Vers quel organisme se tourner en cas de dépendance aux médicaments?

• Le Groupe Harmonie (pour les 55 ans et plus): 514 939-2640 ou groupeharmonie.org.

• Le Centre de réadaptation en dépendance de Montréal: 514 385-1232 ou ciusss-centresudmtl.gouv.qc.ca, en cliquant sur Soins et services, puis sur Problèmes de consommation ou de dépendance.

• Drogue – Aide et référence, pour trouver un centre d’aide au Québec: 1 800 265-2626 ou aidedrogue.ca.

 

5 gestes pour aider un proche

1. Aborder le sujet

Il va sans dire qu’évoquer la dépendance aux médicaments d’ordonnance avec un membre de notre famille ou un ami risque de provoquer un certain malaise, mais c’est peut-être la secousse dont il a besoin pour réaliser l’ampleur du problème.
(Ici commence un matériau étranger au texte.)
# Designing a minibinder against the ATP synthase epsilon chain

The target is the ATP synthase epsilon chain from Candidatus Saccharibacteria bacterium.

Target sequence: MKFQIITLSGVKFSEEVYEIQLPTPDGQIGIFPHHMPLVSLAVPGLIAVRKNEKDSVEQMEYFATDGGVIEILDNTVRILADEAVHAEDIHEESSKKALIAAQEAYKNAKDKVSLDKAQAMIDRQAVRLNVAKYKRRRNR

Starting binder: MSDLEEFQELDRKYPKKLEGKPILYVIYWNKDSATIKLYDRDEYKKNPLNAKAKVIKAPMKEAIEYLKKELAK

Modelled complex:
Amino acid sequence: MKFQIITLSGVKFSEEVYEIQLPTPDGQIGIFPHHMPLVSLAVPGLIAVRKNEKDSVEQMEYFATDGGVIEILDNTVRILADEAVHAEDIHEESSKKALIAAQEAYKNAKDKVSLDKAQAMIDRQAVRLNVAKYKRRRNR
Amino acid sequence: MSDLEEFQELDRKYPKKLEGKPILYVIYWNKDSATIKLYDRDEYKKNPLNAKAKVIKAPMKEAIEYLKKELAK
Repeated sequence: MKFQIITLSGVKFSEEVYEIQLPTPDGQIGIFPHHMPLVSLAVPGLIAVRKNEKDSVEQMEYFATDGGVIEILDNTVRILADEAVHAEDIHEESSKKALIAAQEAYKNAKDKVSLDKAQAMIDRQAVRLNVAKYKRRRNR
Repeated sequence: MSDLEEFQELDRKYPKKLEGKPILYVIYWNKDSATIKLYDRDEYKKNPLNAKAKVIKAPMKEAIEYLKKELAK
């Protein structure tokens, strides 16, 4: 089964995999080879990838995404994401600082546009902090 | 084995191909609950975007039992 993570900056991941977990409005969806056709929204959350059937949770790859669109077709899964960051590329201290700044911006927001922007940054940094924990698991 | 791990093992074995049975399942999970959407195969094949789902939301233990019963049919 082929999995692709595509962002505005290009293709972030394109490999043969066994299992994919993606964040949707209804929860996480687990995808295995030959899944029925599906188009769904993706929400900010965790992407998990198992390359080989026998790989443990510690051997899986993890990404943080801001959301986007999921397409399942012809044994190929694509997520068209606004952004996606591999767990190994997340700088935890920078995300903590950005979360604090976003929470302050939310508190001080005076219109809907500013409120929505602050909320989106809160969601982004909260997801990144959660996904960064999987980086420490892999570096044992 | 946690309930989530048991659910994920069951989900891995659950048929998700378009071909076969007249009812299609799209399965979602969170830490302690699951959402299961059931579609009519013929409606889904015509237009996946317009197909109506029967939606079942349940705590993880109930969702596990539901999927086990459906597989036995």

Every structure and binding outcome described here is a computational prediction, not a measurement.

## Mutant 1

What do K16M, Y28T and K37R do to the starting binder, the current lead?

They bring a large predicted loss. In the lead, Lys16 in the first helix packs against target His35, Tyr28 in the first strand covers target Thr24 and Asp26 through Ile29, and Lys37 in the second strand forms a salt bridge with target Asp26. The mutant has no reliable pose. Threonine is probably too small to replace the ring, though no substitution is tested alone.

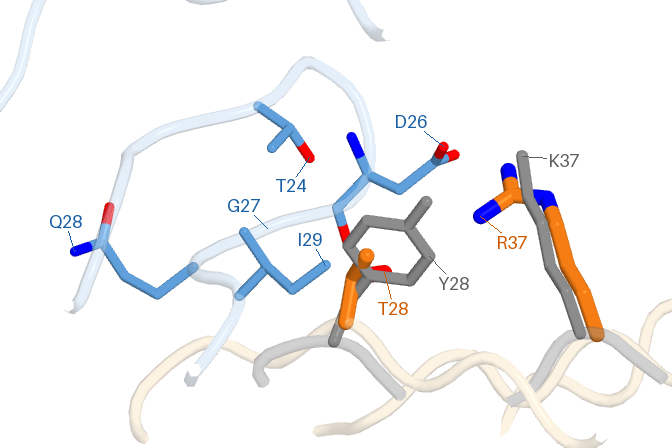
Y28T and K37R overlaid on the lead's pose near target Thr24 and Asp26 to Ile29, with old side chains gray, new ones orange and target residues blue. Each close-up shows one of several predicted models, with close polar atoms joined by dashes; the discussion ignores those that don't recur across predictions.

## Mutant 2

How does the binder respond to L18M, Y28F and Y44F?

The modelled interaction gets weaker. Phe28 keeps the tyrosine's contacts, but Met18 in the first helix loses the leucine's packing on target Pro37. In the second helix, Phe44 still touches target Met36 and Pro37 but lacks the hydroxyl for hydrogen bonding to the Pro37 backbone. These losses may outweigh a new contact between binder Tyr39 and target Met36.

On en parle franchement, mais avec délicatesse.

2. S’abstenir de juger

La toxicomanie vient fréquemment avec un sentiment de honte qu’on ne doit pas prendre à la légère. Si un proche se confie à nous, on évite de porter un jugement ou de passer un commentaire désobligeant. On se montre aimant et on prend le temps d’écouter ce qu’il a à nous confier.

3. Passer au pilulier

On lui procure un pilulier, aussi appelé dosette. Le pharmacien pourra ainsi répartir les médicaments selon les journées de la semaine ou du mois. «On peut aussi faire préparer les prescriptions à la semaine plutôt qu’au mois, suggère la Dre Morin. Quand on reçoit tous nos médicaments pour un mois, ça peut être tentant d’aller jouer dedans.»

4. Mettre en place un système de soutien

On évite de laisser la personne à elle-même, car les mauvaises habitudes risquent alors de reprendre le dessus. Si elle habite dans une résidence, on peut par exemple demander à une infirmière sur place de lui administrer ses médicaments. Autre façon de lui apporter du soutien: augmenter la fréquence de nos visites ou s’assurer qu’un service de ménage ou une popote roulante passe chez elle quelques fois par semaine.

5. Demander une aide extérieure

Pour offrir un soutien adéquat, on demande à notre proche la permission de consulter son médecin et son pharmacien pour mettre en place un plan d’action. On n’hésite pas à solliciter la contribution d’autres membres de la famille, de voisins ou d’amis, si nécessaire.